I agree.
But, really, no-one was using the workflow you describe 40-50 years ago in the analogue era.
More specifically, there was hardly anyone who had access to (at the equivalent prices today) 10s of thousands of dollars of multi-track studio equipment and outboard processing gear, and who had a significant audience to distribute to, did this. People who had these capabilities would generally edit and post process the audio which, by definition, would take longer to do than exporting in Ardour would take today.
Anyone who was dong that style of recording were only doing so because they didn’t have the tools available (and large budgets required back then) to do that post-production work. And that meant they also probably didn’t have an audience of more than a few dozen people to distribute the result to.
You are, by the way, talking to someone who was doing recordings of, and for, low-budget theatre productions in the mid 1980s. If we had the capabilities (and audience) to improve the sound quality by post processing, we would have. And we would have loved to have been able to do multi-track.
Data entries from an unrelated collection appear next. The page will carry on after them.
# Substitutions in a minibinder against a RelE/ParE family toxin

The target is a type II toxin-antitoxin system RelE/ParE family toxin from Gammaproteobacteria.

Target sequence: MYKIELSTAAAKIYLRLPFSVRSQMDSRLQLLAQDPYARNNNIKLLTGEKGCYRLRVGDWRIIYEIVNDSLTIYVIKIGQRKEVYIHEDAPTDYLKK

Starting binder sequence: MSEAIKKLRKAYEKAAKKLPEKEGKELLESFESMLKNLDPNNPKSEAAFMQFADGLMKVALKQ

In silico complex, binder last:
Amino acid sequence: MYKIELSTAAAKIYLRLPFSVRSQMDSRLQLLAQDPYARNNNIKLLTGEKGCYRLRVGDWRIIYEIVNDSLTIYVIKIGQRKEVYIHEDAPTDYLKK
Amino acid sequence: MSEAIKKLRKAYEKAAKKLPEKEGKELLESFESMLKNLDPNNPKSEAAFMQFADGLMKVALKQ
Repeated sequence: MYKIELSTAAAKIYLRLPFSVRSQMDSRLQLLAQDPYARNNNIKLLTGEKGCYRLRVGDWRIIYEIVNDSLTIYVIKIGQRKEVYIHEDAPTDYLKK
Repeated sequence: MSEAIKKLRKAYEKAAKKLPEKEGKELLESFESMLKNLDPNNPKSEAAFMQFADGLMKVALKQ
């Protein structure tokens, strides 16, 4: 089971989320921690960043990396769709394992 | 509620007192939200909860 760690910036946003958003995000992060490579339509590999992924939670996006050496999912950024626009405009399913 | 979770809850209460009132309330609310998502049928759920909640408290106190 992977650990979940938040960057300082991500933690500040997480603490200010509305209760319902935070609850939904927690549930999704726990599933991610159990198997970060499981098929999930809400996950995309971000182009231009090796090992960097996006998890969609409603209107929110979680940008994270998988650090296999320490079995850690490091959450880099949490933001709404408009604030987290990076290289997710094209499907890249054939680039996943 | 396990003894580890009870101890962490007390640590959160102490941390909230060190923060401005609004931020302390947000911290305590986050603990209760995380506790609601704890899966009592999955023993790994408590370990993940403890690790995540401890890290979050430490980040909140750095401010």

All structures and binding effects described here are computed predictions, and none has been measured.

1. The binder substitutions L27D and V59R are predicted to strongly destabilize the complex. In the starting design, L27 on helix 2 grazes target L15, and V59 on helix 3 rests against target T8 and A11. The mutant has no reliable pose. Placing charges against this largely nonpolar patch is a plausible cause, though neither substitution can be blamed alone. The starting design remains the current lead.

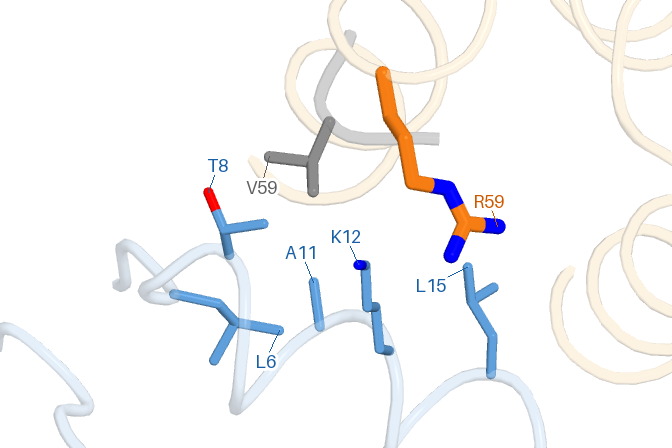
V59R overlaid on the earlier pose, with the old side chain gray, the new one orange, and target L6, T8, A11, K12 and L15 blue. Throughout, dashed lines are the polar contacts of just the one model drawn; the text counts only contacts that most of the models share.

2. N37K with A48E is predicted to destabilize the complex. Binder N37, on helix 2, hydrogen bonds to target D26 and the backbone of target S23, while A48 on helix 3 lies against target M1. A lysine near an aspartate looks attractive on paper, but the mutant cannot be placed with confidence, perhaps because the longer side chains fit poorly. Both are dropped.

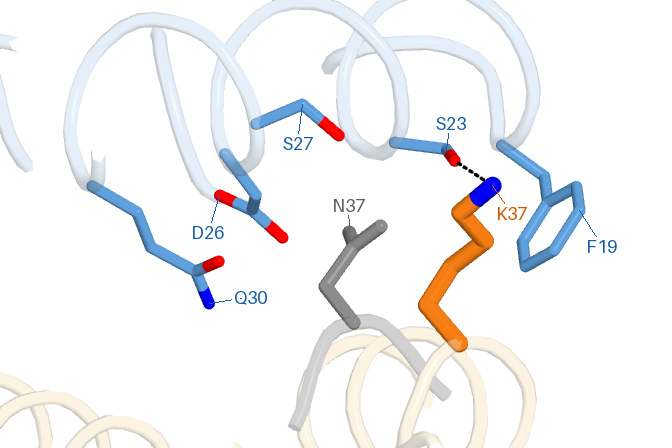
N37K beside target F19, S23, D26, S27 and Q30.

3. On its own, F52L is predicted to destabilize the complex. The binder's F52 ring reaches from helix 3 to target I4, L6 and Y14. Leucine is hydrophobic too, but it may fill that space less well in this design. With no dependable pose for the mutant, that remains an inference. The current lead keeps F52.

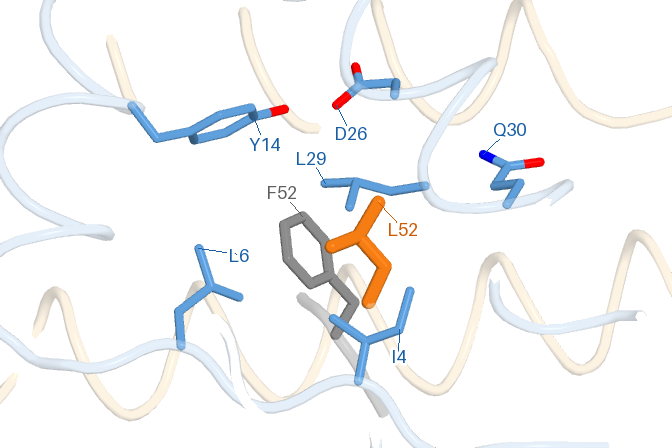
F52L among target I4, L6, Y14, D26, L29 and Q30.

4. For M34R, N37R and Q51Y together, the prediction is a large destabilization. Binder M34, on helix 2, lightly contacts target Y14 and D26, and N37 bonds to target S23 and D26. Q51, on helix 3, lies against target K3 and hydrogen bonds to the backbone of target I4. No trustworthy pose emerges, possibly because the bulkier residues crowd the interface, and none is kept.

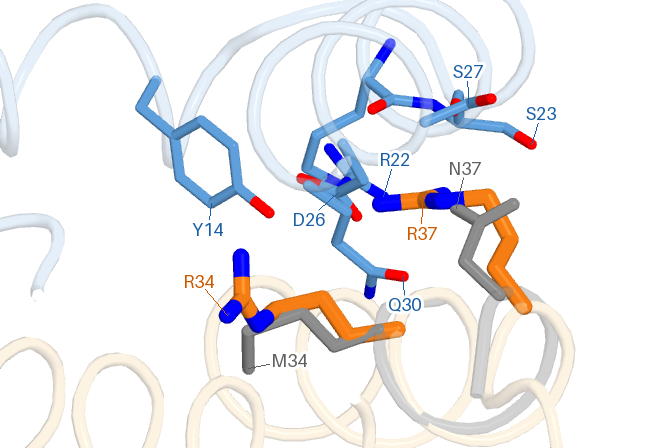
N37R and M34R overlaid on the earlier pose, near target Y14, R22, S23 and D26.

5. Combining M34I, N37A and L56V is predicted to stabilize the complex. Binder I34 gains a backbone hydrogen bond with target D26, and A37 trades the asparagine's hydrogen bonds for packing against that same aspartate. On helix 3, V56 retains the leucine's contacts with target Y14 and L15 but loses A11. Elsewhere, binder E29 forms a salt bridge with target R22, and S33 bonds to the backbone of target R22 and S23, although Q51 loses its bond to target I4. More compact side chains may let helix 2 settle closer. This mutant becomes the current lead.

We didn’t record like this because we didn’t want to, but because it was impossible for us to do anything else. Did it result in better recordings than if we had the facilities that are readily available and affordable today?
Absolutely not!
And even without those unaffordable studio tools, I forget how many hours we spent tidying up tapes with a razor blade to remove noisy or unrequired sections of a performance
I honestly think you have formed a romanticised, idealized view of old-school analogue workflows and practices which really only exists in your imagination.
These days, you can get studio quality compressors, reverbs, EQs, gates, and multi-track capability for the price of a cheap computer and audio interface. And it will, in many ways, exceed the capabilities of the gear available to high-end studios in the 1960s and 70s.
That is the setup you are using, complete with automation (OSC) that could only have been dreamed about 40 years ago and you are, effectively, trying to compare that to someone trying to record an amateur performance on a cheap Radio Shack cassette recorder and microphone.
The modern equivalent of the amateur setup you reference would be for you to launch the voice recorder on your phone and use its built-in mic. But that certainly wouldn’t work for the setup you describe.
I do understand that you want a setup that’s as simple to use as possible but it sounds like you have a very specific and unique use-case that you are trying to achieve.
There are ways to do this which include using more automation (LUA scripts and/or OSC control) to trigger the export either automatically at the end of the recording, or with a dumbed-down control.
Or you could just train the users how to perform the very straightforward export process within Ardour: if the session has been set up with a session template with the required export parameters, it really is as simple as CTRL-E, ALT-E to export the whole session and open the folder with the exported files.
Arguing that Ardour (or any other DAW) should do this is, IMO, a dead end.